Johan Barthold Jongkind (born June 3, 1819 - died February 9, 1891, was a Dutch painter and printmaker regarded as a forerunner of Impressionism who greatly influenced Claude Monet.
Jongkind was born in the town of Lattrop in the Overijssel province of the Netherlands near the border with Germany. Trained at the art academy in The Hague, in 1846 he moved to the Montmartre Quarter of Paris, France where he studied under Eugène Isabey and Francois-Edouard Picot . Two years later, his work was accepted at the Paris Salon and he received acclaim from critic Charles Baudelaire and later on from Emile Zola. However, an alcoholic who suffered from depression, Johan Jongkind's life proved to be a series of ups and downs.

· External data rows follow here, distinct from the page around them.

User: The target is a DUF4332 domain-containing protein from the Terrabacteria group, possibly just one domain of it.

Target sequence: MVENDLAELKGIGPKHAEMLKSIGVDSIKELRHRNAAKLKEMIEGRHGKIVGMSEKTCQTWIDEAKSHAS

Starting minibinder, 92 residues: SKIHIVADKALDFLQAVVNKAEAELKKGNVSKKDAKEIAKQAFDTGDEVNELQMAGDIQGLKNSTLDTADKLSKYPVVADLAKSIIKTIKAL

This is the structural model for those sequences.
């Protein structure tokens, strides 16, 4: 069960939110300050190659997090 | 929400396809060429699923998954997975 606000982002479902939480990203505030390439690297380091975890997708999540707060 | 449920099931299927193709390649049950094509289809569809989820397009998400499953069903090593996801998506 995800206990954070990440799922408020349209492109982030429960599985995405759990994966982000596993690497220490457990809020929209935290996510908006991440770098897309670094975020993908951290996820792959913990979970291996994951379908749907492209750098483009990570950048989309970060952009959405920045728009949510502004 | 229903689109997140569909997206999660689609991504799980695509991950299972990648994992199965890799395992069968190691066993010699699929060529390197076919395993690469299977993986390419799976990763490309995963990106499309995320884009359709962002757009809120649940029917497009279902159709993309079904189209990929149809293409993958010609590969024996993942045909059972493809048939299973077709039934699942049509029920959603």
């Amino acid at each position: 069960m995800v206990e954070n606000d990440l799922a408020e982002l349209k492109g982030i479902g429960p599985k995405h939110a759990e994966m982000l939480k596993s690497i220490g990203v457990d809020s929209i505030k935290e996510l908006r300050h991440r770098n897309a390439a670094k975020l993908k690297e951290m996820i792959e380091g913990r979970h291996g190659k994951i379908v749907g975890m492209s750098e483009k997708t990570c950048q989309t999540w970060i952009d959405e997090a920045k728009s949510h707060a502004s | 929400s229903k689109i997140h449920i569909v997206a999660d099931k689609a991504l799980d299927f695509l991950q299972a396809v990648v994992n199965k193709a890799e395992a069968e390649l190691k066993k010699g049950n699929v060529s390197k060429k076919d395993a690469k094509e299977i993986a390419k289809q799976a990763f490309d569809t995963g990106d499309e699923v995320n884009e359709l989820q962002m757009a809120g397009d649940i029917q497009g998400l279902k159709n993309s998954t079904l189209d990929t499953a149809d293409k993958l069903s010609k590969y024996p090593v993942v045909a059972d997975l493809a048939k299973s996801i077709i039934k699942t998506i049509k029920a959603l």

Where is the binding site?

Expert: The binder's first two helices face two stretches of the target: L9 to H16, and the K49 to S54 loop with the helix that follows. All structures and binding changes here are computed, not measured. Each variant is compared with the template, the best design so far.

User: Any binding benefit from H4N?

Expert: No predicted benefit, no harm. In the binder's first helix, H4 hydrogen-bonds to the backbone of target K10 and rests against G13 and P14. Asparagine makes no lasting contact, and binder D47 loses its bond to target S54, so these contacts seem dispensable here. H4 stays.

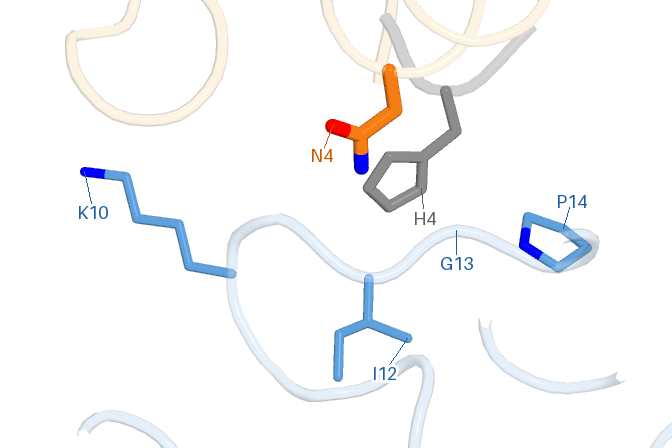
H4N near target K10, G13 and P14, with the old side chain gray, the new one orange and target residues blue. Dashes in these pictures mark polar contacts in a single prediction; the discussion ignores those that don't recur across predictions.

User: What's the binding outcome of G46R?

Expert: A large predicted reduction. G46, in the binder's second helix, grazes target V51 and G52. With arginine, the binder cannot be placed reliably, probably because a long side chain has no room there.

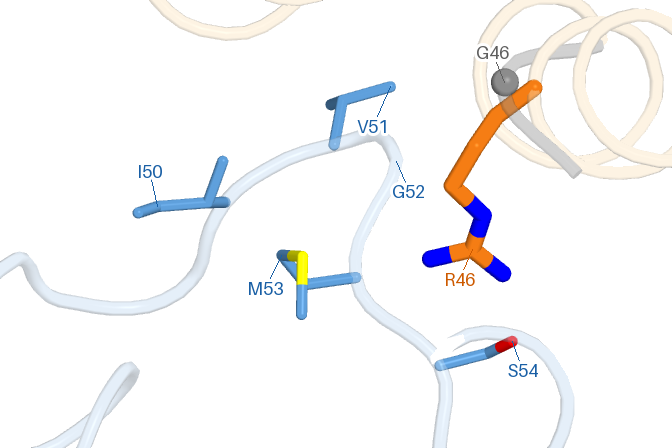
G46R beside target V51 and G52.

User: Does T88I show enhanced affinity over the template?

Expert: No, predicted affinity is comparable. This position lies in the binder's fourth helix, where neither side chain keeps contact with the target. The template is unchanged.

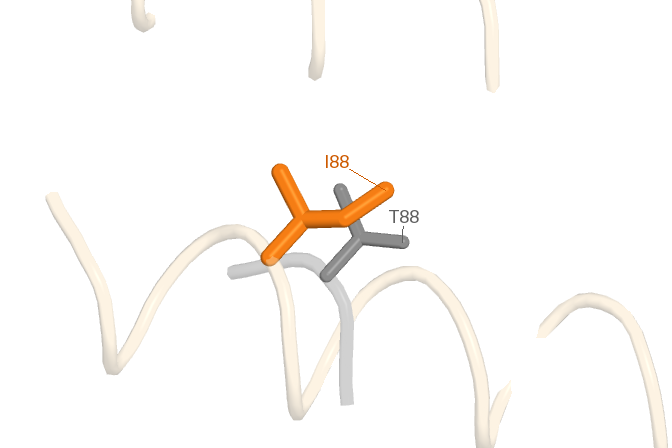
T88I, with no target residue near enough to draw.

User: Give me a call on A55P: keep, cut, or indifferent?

In 1855, Johan Jongkind returned to live in Rotterdam and remained there until 1860. Back in Paris, in 1861 he rented a studio on the rue de Chevreuse in Montparnasse where some of his paintings begin to provide a glimpse of the Impressionist style to come. In 1862 he befriended the young Claude Monet who would later refer to Jongk as the "Master." The following year Jongkind exhibited at the first Salon des Refusés. Despite several successes, in another of his down periods the Impressionist group did not accept his work for their first exhibition in 1874.
In 1878 with his wife, the painter Joséphine Fesser , Johan Jongkind moved to live in the small town of La Côte-Saint-André near Grenoble in the Isère département in the southeast of France where he died in 1891. He is buried there in the local cemetery.